- Abbreviation: RCL
- Founded: 1970
- Dissolved: c. 1980 (split into factions)
- Preceded by: IMG split-off; Militant splinter;
- Succeeded by: Labour Briefing (minority faction)
- Newspaper: Chartist, London Labour Briefing
- Ideology: Trotskyism, Entryism
- Political position: Far-left
- National affiliation: Labour Party (Entryist)

= Revolutionary Communist League (UK) =

The Revolutionary Communist League was a small Trotskyist group in Britain. It was founded in 1970 from the merger of two small groups, one a split-off from the International Marxist Group who had failed to persuade their group to turn away from student politics in favour of the trade unions and entryism in the Labour Party; the other an even smaller splinter from the Militant.

The merged group promoted the Socialist Charter initiative of Tribunite Labour MPs which published the Chartist paper, and were consequently nicknamed the Chartists. They took over this initiative, and based their work around the Charter on a conception of transitional politics taken from Leon Trotsky.
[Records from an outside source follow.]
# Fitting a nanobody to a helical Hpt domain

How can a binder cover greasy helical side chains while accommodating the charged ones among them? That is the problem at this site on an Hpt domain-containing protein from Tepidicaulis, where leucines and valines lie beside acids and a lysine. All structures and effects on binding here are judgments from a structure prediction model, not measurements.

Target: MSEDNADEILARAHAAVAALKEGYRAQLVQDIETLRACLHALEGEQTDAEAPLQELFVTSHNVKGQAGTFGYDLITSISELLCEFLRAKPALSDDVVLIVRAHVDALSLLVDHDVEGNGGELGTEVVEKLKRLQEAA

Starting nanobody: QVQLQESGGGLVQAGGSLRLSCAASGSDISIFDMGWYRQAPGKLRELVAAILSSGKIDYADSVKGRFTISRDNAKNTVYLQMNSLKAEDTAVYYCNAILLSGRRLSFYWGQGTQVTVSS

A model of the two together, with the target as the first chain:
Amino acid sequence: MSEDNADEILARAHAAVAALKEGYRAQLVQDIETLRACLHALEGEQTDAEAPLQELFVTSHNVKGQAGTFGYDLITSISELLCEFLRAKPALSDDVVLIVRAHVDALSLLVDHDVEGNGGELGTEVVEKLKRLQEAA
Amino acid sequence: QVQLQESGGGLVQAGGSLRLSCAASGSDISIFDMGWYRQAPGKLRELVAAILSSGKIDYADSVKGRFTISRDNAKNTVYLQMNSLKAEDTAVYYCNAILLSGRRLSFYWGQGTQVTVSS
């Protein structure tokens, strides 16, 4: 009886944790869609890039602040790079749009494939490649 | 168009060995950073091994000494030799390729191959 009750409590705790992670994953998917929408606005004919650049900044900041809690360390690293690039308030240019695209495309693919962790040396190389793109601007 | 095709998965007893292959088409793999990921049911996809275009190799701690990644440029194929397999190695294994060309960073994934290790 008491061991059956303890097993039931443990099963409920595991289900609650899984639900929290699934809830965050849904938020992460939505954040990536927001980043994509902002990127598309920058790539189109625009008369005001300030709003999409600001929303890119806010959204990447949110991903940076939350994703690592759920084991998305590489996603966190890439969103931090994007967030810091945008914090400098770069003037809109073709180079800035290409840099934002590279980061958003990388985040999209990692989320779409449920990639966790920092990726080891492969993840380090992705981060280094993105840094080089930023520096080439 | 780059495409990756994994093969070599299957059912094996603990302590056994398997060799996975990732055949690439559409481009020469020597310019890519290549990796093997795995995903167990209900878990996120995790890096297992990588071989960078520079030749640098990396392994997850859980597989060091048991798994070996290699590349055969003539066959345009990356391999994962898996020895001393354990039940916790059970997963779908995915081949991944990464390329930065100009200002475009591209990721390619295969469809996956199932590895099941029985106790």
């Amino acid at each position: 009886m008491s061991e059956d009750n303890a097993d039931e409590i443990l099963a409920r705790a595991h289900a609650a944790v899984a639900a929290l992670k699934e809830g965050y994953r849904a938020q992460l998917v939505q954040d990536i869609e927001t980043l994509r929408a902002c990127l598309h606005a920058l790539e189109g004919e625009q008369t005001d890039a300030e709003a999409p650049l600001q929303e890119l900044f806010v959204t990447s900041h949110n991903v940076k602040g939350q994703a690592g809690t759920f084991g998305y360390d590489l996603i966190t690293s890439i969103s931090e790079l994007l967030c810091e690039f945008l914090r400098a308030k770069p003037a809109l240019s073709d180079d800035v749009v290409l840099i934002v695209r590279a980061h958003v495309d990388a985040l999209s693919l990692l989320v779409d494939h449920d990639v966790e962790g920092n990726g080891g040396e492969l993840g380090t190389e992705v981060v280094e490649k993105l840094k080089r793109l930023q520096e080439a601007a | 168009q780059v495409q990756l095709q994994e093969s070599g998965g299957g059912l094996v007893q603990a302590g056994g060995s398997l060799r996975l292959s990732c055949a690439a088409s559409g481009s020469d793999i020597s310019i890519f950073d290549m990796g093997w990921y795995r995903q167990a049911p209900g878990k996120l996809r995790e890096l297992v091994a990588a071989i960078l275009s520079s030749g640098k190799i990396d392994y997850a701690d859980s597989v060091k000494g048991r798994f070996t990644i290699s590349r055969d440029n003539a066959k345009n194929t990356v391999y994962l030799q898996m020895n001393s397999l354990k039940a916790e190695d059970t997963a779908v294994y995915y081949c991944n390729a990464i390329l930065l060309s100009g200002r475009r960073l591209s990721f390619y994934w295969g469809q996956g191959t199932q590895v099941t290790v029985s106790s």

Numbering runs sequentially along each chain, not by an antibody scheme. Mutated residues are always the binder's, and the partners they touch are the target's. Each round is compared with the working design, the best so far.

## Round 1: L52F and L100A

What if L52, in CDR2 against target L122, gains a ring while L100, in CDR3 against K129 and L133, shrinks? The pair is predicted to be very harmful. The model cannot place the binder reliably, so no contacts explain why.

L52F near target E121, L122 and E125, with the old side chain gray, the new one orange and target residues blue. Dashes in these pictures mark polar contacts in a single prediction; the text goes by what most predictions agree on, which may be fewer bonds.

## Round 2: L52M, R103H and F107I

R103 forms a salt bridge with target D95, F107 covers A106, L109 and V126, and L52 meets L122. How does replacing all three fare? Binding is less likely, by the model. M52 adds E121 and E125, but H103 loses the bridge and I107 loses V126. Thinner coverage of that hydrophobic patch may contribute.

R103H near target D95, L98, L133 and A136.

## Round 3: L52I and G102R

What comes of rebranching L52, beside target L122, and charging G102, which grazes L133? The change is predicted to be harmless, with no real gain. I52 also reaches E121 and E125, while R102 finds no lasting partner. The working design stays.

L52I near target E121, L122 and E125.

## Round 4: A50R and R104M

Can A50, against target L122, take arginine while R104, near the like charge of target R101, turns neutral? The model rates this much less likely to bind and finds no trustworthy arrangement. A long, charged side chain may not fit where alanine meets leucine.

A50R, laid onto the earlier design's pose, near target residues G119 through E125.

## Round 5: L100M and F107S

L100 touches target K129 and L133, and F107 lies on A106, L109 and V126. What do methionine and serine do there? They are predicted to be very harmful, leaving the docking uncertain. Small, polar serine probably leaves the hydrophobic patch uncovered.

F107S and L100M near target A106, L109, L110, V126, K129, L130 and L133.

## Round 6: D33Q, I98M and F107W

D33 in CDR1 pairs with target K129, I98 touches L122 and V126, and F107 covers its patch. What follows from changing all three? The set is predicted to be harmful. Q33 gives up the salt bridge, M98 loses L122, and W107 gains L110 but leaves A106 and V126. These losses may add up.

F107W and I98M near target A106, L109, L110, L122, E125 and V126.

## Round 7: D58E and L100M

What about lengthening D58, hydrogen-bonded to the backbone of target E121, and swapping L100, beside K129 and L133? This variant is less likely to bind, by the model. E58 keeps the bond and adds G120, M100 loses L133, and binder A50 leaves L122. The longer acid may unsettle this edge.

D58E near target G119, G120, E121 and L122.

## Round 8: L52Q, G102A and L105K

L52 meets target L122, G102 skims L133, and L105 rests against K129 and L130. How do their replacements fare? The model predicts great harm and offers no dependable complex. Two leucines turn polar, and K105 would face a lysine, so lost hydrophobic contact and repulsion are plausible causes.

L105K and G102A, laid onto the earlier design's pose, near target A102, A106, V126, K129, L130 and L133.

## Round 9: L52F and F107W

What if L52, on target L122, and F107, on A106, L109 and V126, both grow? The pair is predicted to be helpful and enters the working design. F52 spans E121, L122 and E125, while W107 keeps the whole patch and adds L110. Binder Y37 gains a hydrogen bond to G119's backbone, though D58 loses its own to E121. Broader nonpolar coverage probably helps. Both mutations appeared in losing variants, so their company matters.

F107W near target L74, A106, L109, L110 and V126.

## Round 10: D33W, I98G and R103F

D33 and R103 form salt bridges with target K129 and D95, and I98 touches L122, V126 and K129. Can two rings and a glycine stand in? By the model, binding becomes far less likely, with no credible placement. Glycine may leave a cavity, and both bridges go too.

They were also active around The Soldiers' Charter, an attempt to influence the armed forces.

By 1973, a majority of the group were moving to the right. A split developed and the Right of the group kept the journal, which developed a politics influenced by Euro-Communism and were close to the Labour Co-ordinating Committee.

In late 1980, the Chartist minority faction around figures such as Graham Bash, Chris Knight and Keith Veness founded the journal London Labour Briefing, helping provide a supportive network within the Labour Party in London for left-wing figures such as Ken Livingstone, Diane Abbott and Jeremy Corbyn.